La généralisation des résultats de cette étude menée sur une population de personnes atteintes renforce l’idée qu’il est aujourd’hui nécessaire de développer des campagnes de prévention ciblées sur des groupes particuliers de population qui tiennent compte de leur spécificité en termes de caractéristiques, mais également de facteurs prédictifs des comportements. Toutefois, le risque et les comportements à risque sont des constructions sociales car ils se fondent sur un contexte notamment culturel et économique, et sur le cumul de l’expérience individuelle.
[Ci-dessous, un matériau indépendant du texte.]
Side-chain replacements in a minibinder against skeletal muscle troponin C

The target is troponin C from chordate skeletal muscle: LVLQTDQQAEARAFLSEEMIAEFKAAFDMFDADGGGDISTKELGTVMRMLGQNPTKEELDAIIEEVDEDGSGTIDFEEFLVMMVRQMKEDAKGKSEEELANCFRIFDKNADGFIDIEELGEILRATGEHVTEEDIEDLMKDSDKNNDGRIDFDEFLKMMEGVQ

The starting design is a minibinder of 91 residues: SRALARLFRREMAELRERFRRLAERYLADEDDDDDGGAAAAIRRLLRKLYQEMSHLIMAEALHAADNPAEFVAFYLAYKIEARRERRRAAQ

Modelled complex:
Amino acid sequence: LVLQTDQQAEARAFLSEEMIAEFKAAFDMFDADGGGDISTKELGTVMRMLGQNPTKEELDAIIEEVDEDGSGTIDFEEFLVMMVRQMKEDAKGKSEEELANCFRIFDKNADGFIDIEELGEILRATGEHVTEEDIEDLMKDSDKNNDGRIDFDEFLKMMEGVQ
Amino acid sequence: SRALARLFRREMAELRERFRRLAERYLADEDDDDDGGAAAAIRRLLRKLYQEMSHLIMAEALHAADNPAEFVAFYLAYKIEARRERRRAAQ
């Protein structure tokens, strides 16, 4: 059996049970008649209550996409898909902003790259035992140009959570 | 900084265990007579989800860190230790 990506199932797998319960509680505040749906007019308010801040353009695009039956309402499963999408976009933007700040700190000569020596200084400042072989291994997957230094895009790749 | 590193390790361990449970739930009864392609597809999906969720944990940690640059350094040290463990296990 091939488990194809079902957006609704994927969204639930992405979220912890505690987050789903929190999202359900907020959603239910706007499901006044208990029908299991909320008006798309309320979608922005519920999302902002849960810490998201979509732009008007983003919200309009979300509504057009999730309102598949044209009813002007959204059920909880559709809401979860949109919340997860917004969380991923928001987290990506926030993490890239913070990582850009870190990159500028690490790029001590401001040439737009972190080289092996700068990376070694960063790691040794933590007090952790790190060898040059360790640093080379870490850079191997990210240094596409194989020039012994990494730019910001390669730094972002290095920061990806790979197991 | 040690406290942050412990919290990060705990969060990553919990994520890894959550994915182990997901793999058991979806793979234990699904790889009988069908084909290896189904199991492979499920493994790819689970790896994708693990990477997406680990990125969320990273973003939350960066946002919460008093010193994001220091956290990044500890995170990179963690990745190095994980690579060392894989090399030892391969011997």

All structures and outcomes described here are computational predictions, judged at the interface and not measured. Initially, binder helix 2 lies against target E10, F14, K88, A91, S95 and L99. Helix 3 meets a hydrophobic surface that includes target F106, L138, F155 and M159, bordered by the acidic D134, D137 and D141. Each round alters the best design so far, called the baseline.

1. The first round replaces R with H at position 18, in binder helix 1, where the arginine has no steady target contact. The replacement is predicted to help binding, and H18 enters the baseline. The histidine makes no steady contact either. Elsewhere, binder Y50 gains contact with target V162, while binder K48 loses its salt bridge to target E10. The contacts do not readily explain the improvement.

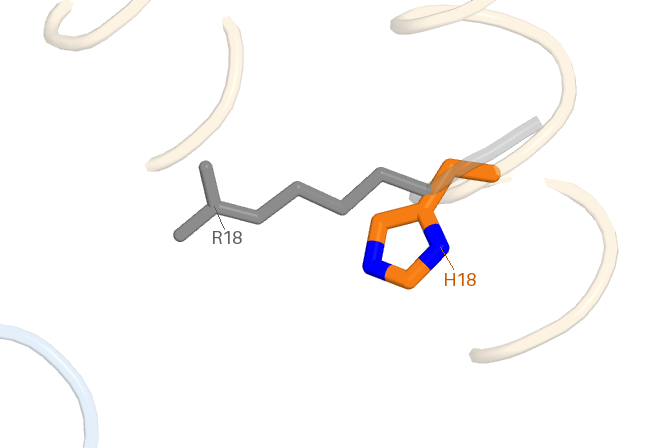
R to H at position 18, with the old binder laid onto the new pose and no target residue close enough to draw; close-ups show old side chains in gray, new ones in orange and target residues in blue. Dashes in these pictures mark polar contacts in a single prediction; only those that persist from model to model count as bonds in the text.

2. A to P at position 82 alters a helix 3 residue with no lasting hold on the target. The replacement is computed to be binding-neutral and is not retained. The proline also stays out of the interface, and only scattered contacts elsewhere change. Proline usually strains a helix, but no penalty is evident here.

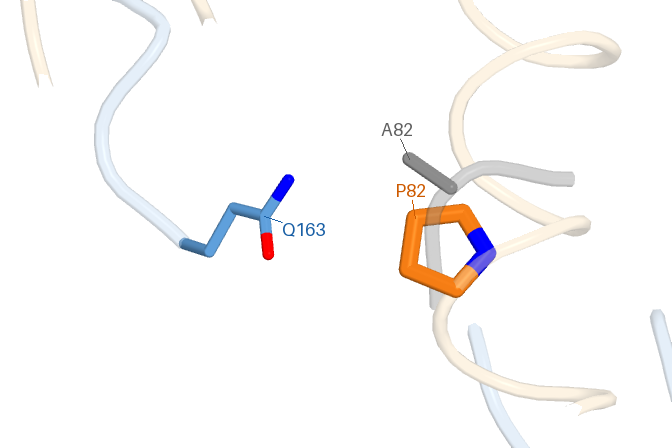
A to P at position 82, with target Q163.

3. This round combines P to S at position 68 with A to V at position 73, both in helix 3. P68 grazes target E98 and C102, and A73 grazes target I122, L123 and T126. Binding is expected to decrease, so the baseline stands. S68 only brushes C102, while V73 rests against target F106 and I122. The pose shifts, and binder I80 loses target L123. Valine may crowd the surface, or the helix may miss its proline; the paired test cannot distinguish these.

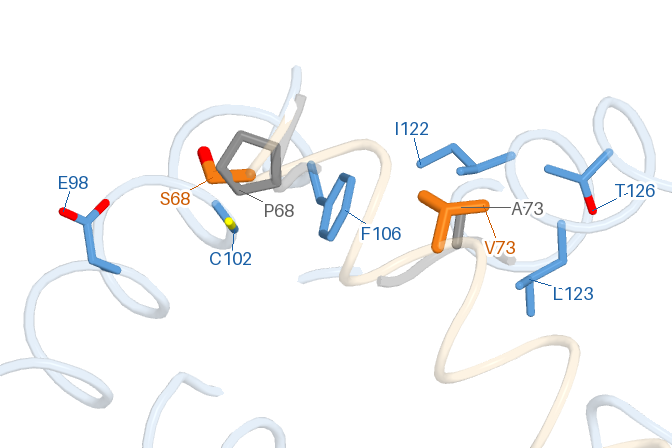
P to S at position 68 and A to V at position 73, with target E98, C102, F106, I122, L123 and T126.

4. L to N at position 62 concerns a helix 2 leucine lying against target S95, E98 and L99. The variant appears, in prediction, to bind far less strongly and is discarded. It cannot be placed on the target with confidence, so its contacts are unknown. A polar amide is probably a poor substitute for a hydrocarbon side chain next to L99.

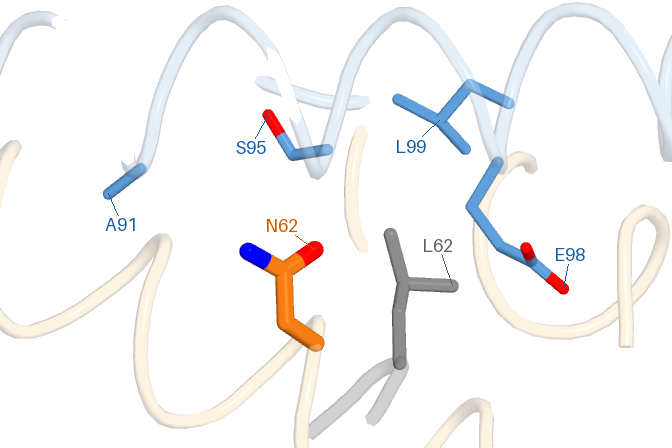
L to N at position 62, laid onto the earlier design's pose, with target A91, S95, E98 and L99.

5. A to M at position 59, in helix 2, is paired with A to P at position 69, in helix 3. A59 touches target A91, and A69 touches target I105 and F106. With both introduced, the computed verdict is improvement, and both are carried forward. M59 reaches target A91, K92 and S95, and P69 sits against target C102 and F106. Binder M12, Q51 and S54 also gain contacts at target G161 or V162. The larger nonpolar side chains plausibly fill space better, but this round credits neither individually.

Aussi, la difficulté reste de déterminer le processus dynamique et subjectif qui conduit les individus à des comportements de non observance ou de non utilisation du préservatif.

Les points clés

Ceux qui déclarent des comportements à risque de transmission du VIH ne sont pas forcément ceux qui ne suivent pas régulièrement leurs traitements ARV, les déterminants de chacun de ces comportements apparaissant même différents chez les hommes et chez les femmes et selon leur orientation sexuelle.

La prise de risque et la non observance ne sont pas corrélées parmi les hommes ayant des rapports sexuels avec des hommes, alors que la prévalence des comportements à risque est plus élevée parmi les patients hétérosexuels qui ne suivent pas régulièrement leur traitement ARV.

Il est aujourd’hui nécessaire de développer des campagnes de prévention ciblées sur des groupes particuliers de population qui tiennent compte de leur spécificité en termes de caractéristiques, mais également de facteurs prédictifs des comportements.



1 - EuroHIV ;
www.eurohiv.org
2 - Institut de veille sanitaire,
Surveillance du VIH/sida en France,
rapport n° 3, données au 30 juin 2005, 24 p.
3 - Ont été exclus 6 femmes ayant eu des rapports sexuels avec des femmes.